My binging behaviors have only been an issue within the past six months, and to be honest I can't tell if they were really triggered by emotions or simply by an infantile response to eating sugar - slow incorporation of "treats" resulting in "too many treats," I'm not sure.

I have no prior history of disordered eating, only slightly messed up thinking about body image and a brief flirtation with unsustainable overexercising in college. One thing that I think may have triggered the sudden sugar fascination was that I quit smoking in the fall, but smoked while on vacation in Germany over the Christmas/New Year holiday.
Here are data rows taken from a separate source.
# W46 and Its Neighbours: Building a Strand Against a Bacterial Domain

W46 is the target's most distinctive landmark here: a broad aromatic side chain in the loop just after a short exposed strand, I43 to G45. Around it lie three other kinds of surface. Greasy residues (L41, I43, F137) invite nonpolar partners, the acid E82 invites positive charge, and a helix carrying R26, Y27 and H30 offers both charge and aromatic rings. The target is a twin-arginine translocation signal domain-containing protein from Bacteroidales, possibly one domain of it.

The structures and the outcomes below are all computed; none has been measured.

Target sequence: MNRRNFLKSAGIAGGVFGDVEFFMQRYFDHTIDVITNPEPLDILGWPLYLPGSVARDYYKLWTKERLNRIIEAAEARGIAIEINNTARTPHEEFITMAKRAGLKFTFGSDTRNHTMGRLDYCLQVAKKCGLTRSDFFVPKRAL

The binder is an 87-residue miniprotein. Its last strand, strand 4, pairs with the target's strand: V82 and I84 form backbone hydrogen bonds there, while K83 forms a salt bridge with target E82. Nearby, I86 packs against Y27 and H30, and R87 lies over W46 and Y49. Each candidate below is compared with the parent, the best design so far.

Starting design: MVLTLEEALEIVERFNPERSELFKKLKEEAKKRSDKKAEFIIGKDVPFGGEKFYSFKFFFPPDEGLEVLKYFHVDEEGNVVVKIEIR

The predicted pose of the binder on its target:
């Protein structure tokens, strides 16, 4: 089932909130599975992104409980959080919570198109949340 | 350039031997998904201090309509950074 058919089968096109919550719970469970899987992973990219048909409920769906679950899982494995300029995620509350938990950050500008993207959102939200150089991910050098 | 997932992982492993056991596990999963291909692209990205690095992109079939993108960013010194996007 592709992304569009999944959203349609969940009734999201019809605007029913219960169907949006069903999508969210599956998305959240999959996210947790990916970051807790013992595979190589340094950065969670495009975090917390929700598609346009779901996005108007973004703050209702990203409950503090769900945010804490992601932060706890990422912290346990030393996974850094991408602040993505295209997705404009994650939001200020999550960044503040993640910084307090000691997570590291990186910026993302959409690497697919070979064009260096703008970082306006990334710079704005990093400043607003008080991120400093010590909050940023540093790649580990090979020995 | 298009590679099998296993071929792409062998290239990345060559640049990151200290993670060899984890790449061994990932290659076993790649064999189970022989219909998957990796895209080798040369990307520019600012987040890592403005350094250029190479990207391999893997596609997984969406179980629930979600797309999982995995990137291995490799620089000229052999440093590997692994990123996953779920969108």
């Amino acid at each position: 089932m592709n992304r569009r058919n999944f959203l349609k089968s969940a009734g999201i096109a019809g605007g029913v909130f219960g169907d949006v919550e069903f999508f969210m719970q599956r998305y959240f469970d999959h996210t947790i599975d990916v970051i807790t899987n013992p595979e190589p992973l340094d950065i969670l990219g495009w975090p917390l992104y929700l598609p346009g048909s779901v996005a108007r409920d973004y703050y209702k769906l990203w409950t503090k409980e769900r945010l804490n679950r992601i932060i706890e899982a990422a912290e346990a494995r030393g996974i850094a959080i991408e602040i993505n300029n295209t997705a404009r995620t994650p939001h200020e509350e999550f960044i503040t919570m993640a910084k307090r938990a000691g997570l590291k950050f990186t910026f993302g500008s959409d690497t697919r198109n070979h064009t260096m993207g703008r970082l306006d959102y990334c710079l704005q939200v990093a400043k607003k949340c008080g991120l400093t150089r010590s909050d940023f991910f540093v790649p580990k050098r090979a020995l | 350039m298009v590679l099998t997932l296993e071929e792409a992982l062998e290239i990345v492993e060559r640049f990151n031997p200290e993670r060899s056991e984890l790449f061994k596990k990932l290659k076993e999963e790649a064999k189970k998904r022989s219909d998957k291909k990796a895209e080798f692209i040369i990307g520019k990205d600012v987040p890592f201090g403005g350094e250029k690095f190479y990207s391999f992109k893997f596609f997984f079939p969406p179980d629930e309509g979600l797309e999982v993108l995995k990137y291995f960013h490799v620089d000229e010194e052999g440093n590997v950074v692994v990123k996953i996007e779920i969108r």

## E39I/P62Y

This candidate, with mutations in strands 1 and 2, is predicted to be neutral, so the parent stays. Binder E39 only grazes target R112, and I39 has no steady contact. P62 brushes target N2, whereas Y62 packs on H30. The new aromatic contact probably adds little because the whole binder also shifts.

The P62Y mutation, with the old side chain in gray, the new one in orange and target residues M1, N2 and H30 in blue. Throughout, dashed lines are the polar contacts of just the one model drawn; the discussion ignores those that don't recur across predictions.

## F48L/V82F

I stopped again when I got back, and as many of you may know, possibly the worst symptom of nicotine withdrawal is wicked sugar cravings. Of course I can come up with numerous excuses/rationalizations!

Intuitive eating may not be the best path for me since I've never, ever been able to eat intuitively without being overweight. I'd like my focus to be on healthy eating without too many numbers or restrictions. Simple rules like "make sure you get some vegetables" and "easy on the desserts, once a day max" and so forth.

LLBoldAsLove, for the past week I have been eating fairly healthily, mostly things I make from scratch (chicken I cook myself, fresh fruits and vegetables, eggs), with too-frequent junk grazing. It's the eating equivalent of "cutting down" on cigarettes.

saef Thank you so much for your insight and for sharing your story - I always feel bad making these "WAHH I SUCK" threads and taking up so much of your time (maybe you type 150 wpm and it takes no time at all?) with thorough responses! Regain as reboot I am okay with to an extent; I know logically that no one on earth except me will care if I fluff up a little on my way to a saner mindset. As for professional help, there really isn't much in English in Japan, but when I repatriate I would like to find a therapist or support group to at least "try out." At the moment I am in correspondence with a few e-acquaintances and have spoken to a couple close friends about it, which is very helpful for now.

missunshine *hug* I'm sorry to hear you're struggling too. I hate the idea that I am "destined" to be a yo-yo dieter as well, if I regain back to my "I don't care" set point around 155 it will be the third cycle. I hope you can find some answers and conquer binges very soon.